Indah Apriliana dewi Ginting - Minggu, 05 Juli 2026 20:35 WIB
123 view
Program CCTV Mata Deli Jadi Percontohan di Kota Medan
Foto: dok/KominfoPemko
‎Wali Kota Medan, Rico Tri Putra Bayu Waas, meluncurkan program inovasi Monitoring Aman Terpadu Medan Deli (Mata Deli), Minggu (5/7/2026), di halaman Sekolah Tinggi Olahraga dan Kesehatan Bina Guna. ‎

‎Medan(harianSIB.com)

‎Wali Kota Medan, Rico Tri Putra Bayu Waas, meluncurkan program inovasi Monitoring Aman Terpadu Medan Deli (Mata Deli), Minggu (5/7/2026), di halaman Sekolah Tinggi Olahraga dan Kesehatan Bina Guna. Inovasi ini menghadirkan sistem pemantauan keamanan berbasis kamera pengawas (CCTV) yang dipasang di titik-titik rawan kriminalitas di wilayah Kecamatan Medan Deli.

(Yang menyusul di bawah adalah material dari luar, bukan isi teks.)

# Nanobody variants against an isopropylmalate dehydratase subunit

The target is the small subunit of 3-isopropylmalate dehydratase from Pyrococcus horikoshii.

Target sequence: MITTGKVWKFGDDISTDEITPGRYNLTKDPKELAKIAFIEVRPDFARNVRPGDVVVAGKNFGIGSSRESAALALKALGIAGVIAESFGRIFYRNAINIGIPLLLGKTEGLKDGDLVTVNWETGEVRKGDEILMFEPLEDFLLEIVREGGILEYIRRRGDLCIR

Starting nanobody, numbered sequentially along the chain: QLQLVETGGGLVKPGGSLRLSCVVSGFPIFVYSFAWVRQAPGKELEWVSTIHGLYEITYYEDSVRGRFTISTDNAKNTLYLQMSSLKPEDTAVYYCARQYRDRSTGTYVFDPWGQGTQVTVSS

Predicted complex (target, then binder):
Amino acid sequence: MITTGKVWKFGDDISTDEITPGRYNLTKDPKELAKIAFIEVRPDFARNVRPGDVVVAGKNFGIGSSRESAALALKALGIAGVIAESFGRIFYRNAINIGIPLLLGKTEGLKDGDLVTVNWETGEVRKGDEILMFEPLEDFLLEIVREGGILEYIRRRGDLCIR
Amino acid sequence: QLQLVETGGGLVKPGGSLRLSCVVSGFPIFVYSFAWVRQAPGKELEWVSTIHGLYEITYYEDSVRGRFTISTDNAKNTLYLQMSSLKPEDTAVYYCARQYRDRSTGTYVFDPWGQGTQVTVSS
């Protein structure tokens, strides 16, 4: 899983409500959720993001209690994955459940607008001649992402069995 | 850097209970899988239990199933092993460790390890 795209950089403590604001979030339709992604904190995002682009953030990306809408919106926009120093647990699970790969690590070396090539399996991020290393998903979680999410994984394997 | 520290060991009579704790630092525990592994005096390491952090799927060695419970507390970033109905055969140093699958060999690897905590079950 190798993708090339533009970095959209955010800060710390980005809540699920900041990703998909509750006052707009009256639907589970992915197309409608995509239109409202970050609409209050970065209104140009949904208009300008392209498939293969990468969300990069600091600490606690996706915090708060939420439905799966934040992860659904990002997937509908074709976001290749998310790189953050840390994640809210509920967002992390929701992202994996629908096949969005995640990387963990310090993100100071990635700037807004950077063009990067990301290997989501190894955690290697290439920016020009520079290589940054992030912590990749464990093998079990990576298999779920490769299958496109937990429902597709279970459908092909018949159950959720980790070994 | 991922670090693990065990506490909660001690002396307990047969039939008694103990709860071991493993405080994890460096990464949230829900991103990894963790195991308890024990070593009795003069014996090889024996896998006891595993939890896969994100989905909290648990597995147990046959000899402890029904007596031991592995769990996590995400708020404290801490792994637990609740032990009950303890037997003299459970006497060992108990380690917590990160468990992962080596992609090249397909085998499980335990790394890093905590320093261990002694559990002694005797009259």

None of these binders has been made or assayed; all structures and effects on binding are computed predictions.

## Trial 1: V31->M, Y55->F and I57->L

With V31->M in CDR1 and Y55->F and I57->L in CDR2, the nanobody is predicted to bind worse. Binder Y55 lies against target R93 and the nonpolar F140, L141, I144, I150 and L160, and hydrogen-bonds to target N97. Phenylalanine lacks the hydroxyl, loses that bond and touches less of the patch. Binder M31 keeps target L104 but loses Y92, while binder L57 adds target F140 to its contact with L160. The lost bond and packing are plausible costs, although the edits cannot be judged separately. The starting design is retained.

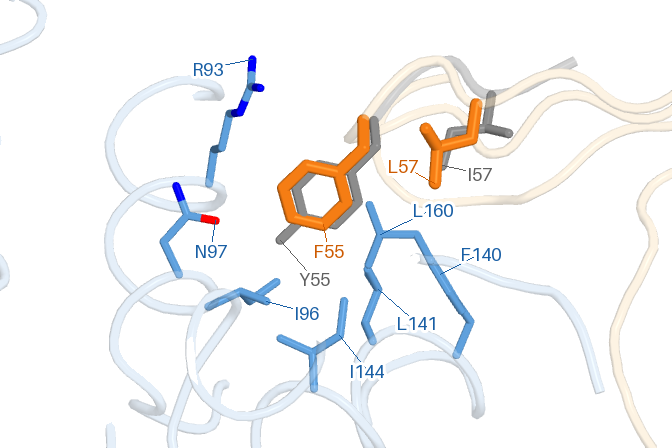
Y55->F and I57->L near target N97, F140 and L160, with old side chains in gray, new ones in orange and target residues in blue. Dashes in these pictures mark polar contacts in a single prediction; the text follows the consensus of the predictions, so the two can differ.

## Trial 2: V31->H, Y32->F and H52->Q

‎Program ini merupakan kolaborasi antara Kecamatan Medan Deli dengan berbagai stakeholder dan masyarakat. Pada tahap awal, sebanyak 200 unit CCTV telah dipasang di gang-gang serta sejumlah lokasi yang dinilai rawan tindak kriminal.

‎Wali Kota Medan, Rico Tri Putra Bayu Waas, meluncurkan program inovasi Monitoring Aman Terpadu Medan Deli (Mata Deli), Minggu (5/7/2026), di halaman Sekolah Tinggi Olahraga dan Kesehatan Bina Guna. ‎(Foto: dok/KominfoPemko)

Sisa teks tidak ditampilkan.